***** Exercise data *****

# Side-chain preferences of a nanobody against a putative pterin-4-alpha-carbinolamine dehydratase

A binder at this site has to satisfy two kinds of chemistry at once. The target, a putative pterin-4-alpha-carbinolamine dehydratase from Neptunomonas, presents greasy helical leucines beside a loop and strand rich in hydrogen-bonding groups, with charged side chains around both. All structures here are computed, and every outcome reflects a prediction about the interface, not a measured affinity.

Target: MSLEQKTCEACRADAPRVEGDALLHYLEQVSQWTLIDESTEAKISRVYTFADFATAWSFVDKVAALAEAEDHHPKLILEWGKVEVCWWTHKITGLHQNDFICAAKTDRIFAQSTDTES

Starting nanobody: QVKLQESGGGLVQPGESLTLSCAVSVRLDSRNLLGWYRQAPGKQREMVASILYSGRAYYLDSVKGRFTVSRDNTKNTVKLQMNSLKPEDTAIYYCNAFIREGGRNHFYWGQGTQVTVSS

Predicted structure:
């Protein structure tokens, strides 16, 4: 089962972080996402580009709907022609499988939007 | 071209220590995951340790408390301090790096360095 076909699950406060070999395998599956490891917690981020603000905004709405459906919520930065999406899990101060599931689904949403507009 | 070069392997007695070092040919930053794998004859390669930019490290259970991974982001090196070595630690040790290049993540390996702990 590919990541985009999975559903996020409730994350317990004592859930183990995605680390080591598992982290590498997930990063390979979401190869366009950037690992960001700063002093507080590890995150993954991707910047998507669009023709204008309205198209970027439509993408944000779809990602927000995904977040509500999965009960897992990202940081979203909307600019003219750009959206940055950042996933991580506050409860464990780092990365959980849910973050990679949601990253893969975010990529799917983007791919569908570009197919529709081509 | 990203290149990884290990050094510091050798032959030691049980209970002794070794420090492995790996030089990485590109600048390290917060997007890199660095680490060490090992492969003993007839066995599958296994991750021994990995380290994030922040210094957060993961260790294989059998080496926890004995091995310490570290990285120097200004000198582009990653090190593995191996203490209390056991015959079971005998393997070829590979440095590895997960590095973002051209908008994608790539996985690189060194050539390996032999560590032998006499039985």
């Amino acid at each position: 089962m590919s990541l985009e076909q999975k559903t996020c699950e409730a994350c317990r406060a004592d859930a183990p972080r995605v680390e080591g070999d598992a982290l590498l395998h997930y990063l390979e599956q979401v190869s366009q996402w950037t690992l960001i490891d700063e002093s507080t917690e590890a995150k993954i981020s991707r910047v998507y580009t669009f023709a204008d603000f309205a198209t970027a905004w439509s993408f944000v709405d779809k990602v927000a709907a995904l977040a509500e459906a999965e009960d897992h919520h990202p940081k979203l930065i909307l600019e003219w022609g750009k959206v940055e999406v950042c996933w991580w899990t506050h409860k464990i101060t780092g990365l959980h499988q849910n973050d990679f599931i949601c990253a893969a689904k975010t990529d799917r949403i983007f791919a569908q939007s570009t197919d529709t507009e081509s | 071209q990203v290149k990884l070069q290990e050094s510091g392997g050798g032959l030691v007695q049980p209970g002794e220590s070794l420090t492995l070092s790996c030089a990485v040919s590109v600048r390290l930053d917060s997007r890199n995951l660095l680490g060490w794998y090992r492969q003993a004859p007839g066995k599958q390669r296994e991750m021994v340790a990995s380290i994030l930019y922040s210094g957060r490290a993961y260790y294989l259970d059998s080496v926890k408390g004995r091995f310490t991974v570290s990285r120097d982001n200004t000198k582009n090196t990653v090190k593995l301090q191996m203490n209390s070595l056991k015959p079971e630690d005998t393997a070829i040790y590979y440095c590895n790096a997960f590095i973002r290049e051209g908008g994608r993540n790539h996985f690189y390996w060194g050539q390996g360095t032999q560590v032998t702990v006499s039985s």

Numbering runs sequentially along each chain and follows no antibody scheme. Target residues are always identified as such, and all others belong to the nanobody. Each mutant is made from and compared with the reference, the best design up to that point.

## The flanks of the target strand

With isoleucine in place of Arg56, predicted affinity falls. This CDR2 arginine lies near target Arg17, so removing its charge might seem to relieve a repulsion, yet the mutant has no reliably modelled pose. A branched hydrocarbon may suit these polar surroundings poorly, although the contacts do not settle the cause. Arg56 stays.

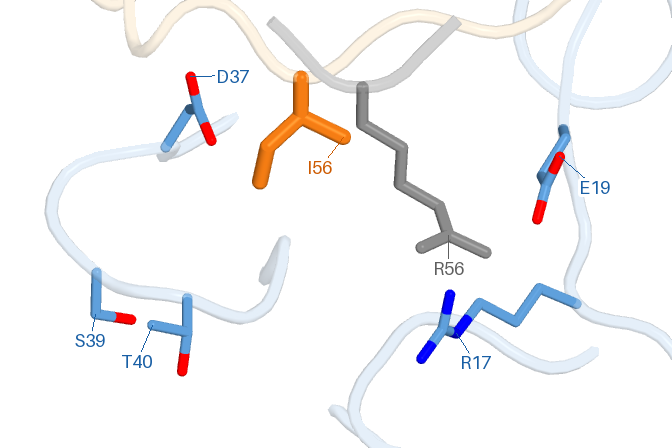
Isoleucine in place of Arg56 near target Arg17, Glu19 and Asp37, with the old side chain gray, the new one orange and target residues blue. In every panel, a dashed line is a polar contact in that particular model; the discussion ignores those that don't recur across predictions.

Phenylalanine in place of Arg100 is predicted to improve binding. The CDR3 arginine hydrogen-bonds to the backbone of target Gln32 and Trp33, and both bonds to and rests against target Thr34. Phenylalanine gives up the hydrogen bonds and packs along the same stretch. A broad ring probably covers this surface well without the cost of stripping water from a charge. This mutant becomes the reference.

*****
***** Exercise data *****

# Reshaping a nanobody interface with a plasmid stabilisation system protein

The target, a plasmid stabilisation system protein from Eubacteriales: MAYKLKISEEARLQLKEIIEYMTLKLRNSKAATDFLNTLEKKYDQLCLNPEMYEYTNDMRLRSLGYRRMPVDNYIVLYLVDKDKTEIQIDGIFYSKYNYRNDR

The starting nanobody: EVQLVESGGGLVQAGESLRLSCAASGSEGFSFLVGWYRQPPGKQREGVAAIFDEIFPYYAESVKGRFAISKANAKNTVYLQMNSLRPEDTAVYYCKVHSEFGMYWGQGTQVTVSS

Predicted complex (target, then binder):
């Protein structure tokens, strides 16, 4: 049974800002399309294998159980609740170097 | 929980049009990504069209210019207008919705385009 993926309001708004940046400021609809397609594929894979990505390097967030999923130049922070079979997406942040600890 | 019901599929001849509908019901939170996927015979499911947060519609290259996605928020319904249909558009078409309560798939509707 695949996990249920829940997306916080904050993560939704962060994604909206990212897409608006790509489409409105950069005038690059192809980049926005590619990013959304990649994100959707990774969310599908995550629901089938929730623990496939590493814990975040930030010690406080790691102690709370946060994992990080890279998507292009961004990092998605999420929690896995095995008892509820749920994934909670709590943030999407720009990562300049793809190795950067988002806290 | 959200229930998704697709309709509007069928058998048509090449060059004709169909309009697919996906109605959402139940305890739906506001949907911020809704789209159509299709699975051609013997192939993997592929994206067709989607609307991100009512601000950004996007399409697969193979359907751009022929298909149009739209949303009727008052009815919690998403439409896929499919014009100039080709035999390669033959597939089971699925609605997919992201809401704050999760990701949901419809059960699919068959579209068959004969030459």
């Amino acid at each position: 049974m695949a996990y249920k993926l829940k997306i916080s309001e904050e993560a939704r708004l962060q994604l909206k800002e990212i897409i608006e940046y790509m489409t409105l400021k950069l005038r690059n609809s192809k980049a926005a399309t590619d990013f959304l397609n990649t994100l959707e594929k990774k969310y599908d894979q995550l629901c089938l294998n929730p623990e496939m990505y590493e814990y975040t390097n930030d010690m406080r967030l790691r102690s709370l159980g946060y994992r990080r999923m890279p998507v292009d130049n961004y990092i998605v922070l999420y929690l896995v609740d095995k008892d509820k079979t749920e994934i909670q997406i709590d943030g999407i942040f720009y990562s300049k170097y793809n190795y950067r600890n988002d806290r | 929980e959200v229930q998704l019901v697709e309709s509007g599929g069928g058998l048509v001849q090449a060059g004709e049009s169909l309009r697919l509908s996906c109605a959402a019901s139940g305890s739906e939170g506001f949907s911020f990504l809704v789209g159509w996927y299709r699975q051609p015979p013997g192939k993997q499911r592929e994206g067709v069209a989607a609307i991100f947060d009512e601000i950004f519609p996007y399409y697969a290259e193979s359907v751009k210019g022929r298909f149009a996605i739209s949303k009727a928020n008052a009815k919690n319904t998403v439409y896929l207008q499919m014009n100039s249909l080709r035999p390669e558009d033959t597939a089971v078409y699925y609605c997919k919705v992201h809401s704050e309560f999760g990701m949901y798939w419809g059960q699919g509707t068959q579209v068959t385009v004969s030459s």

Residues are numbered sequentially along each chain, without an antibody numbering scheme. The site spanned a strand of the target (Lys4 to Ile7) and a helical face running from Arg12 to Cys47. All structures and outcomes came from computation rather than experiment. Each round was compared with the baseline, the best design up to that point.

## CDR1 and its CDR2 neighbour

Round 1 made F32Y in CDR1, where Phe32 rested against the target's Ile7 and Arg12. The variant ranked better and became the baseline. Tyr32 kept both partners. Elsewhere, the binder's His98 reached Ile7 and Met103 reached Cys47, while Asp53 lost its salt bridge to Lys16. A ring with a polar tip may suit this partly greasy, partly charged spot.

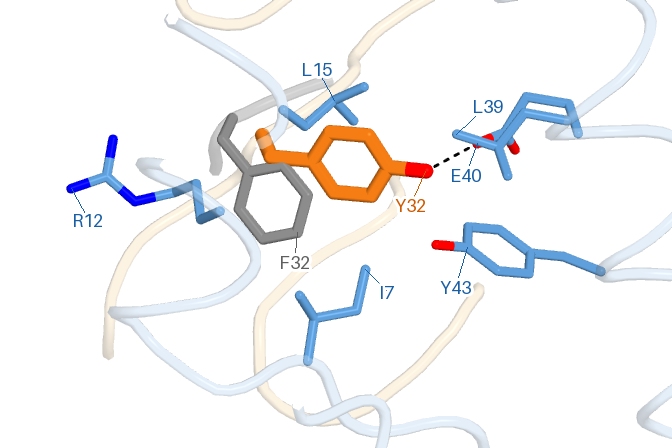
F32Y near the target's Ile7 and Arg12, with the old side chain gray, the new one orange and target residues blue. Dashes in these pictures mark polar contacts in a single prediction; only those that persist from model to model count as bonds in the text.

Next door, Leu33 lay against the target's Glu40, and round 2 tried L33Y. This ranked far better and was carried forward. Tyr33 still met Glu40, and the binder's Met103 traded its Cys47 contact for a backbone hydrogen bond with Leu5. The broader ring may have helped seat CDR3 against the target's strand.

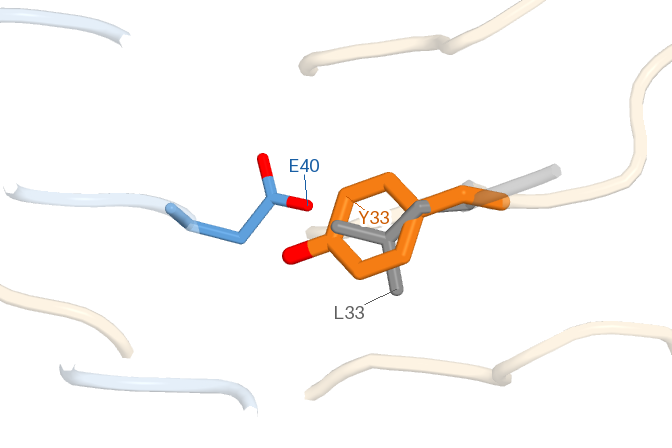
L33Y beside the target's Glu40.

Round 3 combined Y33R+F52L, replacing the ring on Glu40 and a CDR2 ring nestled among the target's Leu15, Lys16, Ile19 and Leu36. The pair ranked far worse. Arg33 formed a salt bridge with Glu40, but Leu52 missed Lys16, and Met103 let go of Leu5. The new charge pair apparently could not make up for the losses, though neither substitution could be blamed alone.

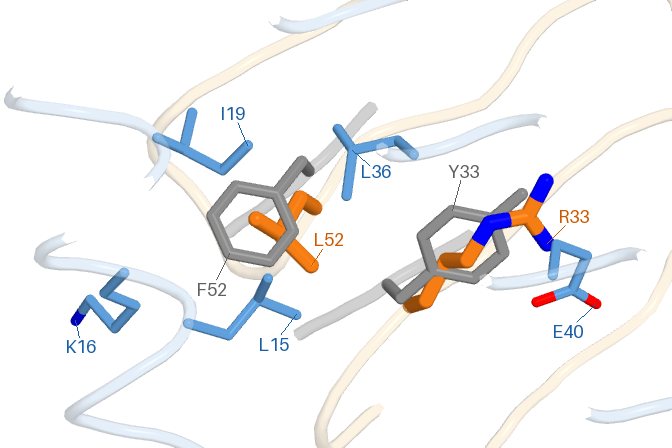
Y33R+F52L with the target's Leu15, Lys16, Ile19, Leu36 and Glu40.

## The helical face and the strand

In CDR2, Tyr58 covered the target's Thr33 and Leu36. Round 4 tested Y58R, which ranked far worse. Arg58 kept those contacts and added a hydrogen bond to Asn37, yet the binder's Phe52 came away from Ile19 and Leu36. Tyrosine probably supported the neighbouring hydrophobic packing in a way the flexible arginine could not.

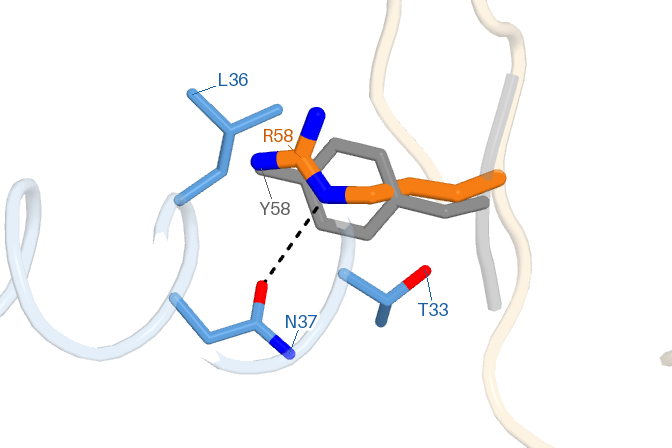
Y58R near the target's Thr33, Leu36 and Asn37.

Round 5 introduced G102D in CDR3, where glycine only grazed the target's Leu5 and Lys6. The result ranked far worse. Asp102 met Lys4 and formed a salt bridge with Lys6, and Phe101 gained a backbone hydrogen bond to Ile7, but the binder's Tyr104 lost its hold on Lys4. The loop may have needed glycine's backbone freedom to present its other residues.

*****

From the records above, print exactly the lines that run from the line with "Residues are numbered" to the line with "## CDR1 and its CDR2 neighbour", inclusive.

Task solution ::
Residues are numbered sequentially along each chain, without an antibody numbering scheme. The site spanned a strand of the target (Lys4 to Ile7) and a helical face running from Arg12 to Cys47. All structures and outcomes came from computation rather than experiment. Each round was compared with the baseline, the best design up to that point.

## CDR1 and its CDR2 neighbour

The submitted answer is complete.